Implikasi teori perkembangan kognitif Piaget dalam pembelajaran adalah :
Implikasi teori perkembangan kognitif Piaget dalam pembelajaran adalah :
Bahasa dan cara berfikir anak berbeda dengan orang dewasa.
Oleh karena itu guru mengajar dengan menggunakan bahasa yang sesuai dengan cara
berfikir anak.
Anak-anak akan belajar lebih baik apabila dapat menghadapi
lingkungan dengan baik. Guru harus membantu anak agar dapat berinteraksi dengan
lingkungan sebaik-baiknya.
Bahan yang harus dipelajari anak hendaknya dirasakan baru
tetapi tidak asing.
Berikan peluang agar anak belajar sesuai tahap
perkembangannya.
Di dalam kelas, anak-anak hendaknya diberi peluang untuk
saling berbicara dan diskusi dengan teman-temanya.
C. Teori
Pemrosesan Informasi dari Robert Gagne
Asumsi yang mendasari teori ini adalah bahwa pembelajaran
merupakan faktor yang sangat penting dalam perkembangan. Perkembangan merupakan
hasil kumulatif dari pembelajaran. Menurut Gagne bahwa dalam pembelajaran
terjadi proses penerimaan informasi, untuk kemudian diolah sehingga
menghasilkan keluaran dalam bentuk hasil belajar. Dalam pemrosesan informasi
terjadi adanya interaksi antara kondisi-kondisi internal dan kondisi-kondisi
eksternal individu. Kondisi internal yaitu keadaan dalam diri individu yang
diperlukan untuk mencapai hasil belajar dan proses kognitif yang terjadi dalam
individu. Sedangkan kondisi eksternal adalah rangsangan dari lingkungan yang
mempengaruhi individu dalam proses pembelajaran.

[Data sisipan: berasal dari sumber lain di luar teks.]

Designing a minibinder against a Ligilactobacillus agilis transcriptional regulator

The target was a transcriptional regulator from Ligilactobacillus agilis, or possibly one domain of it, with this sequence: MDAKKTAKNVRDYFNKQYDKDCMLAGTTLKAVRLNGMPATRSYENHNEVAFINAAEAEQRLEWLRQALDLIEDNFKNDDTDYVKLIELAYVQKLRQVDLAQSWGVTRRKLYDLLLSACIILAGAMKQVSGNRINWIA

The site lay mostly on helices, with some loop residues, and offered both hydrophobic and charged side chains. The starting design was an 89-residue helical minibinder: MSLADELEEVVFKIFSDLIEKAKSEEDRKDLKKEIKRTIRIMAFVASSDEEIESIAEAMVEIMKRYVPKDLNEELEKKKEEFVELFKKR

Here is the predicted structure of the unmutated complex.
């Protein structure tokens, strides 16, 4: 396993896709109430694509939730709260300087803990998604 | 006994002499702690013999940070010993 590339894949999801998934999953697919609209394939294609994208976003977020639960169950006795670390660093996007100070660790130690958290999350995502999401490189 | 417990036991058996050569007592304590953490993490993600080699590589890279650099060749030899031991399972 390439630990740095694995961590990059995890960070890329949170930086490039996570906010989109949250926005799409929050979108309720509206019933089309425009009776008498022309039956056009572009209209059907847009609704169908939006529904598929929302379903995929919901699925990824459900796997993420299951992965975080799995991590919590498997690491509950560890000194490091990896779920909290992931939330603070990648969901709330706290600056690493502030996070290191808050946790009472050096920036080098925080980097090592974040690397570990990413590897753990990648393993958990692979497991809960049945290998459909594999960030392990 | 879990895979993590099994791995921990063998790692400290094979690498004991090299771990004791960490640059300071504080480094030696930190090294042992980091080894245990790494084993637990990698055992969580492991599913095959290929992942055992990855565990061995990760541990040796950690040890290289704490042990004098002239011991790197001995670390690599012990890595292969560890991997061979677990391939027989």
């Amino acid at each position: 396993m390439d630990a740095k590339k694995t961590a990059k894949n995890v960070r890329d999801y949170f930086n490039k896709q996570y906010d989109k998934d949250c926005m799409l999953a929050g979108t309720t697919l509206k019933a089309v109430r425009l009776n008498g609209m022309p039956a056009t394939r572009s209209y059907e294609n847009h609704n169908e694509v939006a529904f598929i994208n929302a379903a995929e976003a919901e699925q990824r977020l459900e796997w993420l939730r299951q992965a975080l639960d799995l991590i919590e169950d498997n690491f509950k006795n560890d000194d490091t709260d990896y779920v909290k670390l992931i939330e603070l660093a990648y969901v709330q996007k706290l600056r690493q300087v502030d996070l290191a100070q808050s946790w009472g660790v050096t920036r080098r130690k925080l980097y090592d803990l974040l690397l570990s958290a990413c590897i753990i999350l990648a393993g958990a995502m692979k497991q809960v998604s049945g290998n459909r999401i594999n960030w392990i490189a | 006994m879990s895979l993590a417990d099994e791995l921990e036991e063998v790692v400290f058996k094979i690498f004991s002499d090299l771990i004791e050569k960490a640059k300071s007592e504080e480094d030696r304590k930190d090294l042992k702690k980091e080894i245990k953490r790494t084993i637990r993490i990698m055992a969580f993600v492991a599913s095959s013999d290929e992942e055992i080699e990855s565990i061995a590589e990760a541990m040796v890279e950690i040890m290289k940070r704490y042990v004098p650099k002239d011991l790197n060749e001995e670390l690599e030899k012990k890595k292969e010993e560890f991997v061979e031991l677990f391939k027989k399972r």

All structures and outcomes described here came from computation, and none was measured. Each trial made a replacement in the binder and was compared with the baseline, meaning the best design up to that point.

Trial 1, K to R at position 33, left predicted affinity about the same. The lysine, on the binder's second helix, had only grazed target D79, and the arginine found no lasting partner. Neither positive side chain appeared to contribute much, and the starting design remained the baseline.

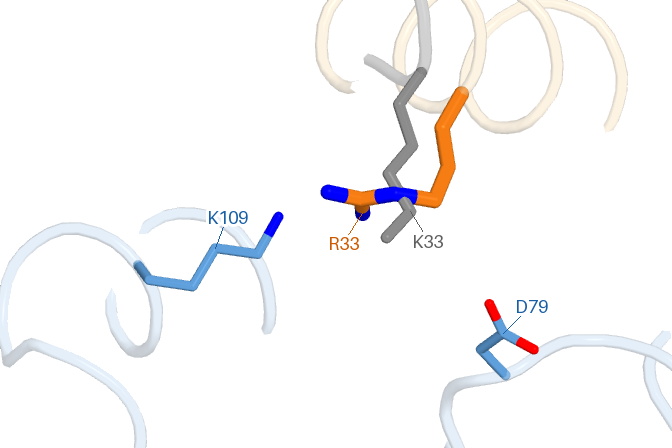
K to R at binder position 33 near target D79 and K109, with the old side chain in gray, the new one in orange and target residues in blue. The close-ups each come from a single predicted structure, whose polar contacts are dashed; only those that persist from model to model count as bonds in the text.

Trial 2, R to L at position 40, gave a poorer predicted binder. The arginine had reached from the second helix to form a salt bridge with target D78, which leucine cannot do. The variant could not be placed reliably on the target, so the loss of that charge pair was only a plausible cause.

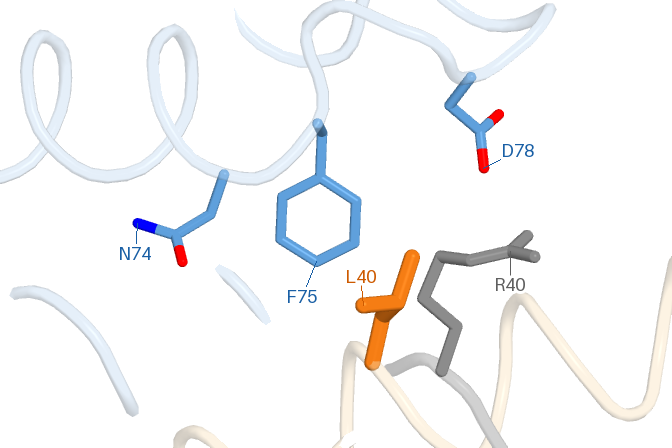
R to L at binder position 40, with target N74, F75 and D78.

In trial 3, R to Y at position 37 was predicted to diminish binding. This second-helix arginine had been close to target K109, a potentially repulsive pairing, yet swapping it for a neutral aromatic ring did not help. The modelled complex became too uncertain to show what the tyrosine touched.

Menurut Gagne tahapan proses pembelajaran meliputi delapan
fase yaitu, (1) motivasi; (2) pemahaman; (3) pemerolehan; (4) penyimpanan; (5)
ingatan kembali; (6) generalisasi; (7) perlakuan dan (8) umpan balik.
D. Teori Belajar Gestalt
Gestalt berasal dari bahasa Jerman yang mempunyai padanan
arti sebagai “bentuk atau konfigurasi”. Pokok pandangan Gestalt adalah bahwa
obyek atau peristiwa tertentu akan dipandang sebagai sesuatu keseluruhan yang
terorganisasikan. Menurut Koffka dan Kohler, ada tujuh prinsip organisasi yang
terpenting yaitu :
Hubungan bentuk dan latar (figure and gound relationship);
yaitu menganggap bahwa setiap bidang pengamatan dapat dibagi dua yaitu figure
(bentuk) dan latar belakang. Penampilan suatu obyek seperti ukuran,
potongan, warna dan sebagainya membedakan figure dari latar belakang. Bila
figure dan latar bersifat samar-samar, maka akan terjadi kekaburan penafsiran
antara latar dan figure.
Kedekatan (proxmity); bahwa unsur-unsur yang saling
berdekatan (baik waktu maupun ruang) dalam bidang pengamatan akan dipandang
sebagai satu bentuk tertentu.
Kesamaan (similarity); bahwa sesuatu yang memiliki
kesamaan cenderung akan dipandang sebagai suatu obyek yang saling memiliki.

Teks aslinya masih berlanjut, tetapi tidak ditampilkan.